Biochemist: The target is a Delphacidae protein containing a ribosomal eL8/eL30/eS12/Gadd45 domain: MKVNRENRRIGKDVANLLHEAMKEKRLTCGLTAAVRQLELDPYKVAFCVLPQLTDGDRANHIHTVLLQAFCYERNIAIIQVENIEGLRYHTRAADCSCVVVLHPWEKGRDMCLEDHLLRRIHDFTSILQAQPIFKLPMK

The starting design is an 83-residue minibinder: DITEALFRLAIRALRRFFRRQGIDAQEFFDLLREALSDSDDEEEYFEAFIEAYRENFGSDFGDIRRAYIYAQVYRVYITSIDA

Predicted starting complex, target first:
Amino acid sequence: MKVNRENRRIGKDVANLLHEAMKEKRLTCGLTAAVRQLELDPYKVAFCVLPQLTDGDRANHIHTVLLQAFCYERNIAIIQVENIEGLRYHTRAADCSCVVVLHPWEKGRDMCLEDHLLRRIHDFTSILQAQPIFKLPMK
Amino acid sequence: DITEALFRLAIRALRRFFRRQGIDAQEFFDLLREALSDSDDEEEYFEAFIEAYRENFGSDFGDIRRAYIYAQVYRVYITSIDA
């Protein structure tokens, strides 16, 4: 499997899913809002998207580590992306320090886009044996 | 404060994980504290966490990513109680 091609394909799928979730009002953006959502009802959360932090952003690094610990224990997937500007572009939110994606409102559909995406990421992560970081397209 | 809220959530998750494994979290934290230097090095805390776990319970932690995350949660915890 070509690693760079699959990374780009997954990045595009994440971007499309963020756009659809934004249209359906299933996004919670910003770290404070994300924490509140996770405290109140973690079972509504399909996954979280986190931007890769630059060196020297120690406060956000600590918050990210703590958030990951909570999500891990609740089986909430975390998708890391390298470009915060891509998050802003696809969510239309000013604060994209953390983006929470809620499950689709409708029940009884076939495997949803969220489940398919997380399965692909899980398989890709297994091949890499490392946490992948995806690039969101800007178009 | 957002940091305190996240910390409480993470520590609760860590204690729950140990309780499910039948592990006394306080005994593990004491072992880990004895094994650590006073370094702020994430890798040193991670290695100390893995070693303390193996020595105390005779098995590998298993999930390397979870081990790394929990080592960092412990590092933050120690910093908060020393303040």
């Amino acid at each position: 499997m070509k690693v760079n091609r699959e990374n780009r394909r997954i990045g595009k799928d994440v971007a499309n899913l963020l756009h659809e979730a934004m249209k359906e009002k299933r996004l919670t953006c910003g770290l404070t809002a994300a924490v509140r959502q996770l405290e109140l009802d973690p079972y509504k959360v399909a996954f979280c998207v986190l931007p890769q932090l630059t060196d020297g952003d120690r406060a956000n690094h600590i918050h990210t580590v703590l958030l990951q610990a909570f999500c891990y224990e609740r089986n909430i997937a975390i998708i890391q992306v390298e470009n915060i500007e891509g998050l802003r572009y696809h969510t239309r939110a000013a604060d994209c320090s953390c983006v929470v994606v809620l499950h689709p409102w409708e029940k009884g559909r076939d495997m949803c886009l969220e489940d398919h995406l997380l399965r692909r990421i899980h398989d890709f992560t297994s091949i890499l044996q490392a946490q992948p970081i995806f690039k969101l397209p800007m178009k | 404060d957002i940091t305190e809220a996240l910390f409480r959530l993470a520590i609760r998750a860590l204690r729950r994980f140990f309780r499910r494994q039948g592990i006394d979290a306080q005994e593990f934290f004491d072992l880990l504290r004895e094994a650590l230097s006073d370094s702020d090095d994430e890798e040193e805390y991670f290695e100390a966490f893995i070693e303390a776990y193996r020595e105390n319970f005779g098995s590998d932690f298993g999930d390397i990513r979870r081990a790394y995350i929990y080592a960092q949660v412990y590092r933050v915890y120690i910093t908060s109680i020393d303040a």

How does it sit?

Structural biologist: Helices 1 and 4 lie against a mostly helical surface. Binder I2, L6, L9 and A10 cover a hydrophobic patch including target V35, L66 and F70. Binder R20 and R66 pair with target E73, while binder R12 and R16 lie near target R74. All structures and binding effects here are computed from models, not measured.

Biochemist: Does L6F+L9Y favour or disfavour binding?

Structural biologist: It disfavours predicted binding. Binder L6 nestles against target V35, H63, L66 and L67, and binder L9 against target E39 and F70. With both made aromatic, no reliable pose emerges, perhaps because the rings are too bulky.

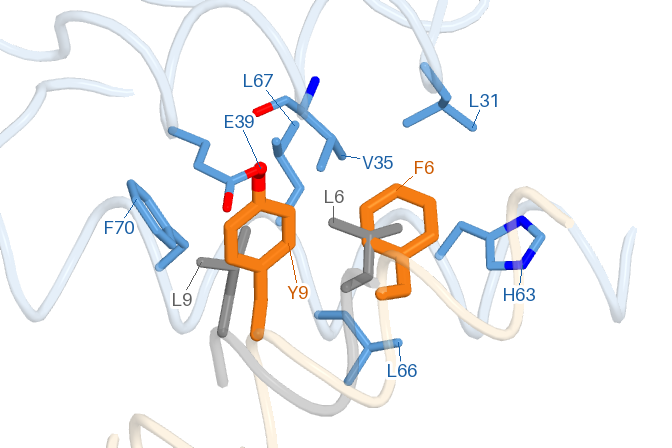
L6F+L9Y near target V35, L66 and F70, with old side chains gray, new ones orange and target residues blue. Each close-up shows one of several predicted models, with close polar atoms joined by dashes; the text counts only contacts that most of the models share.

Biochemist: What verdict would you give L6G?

Exercise
Copy all lines from the material above that hold the word "MKVNRENRRIGKDVANLLHEAMKEKRLTCGLTAAVRQLELDPYKVAFCVLPQLTDGDRANHIHTVLLQAFCYERNIAIIQVENIEGLRYHTRAADCSCVVVLHPWEKGRDMCLEDHLLRRIHDFTSILQAQPIFKLPMK".

Output of the task
Biochemist: The target is a Delphacidae protein containing a ribosomal eL8/eL30/eS12/Gadd45 domain: MKVNRENRRIGKDVANLLHEAMKEKRLTCGLTAAVRQLELDPYKVAFCVLPQLTDGDRANHIHTVLLQAFCYERNIAIIQVENIEGLRYHTRAADCSCVVVLHPWEKGRDMCLEDHLLRRIHDFTSILQAQPIFKLPMK
Amino acid sequence: MKVNRENRRIGKDVANLLHEAMKEKRLTCGLTAAVRQLELDPYKVAFCVLPQLTDGDRANHIHTVLLQAFCYERNIAIIQVENIEGLRYHTRAADCSCVVVLHPWEKGRDMCLEDHLLRRIHDFTSILQAQPIFKLPMK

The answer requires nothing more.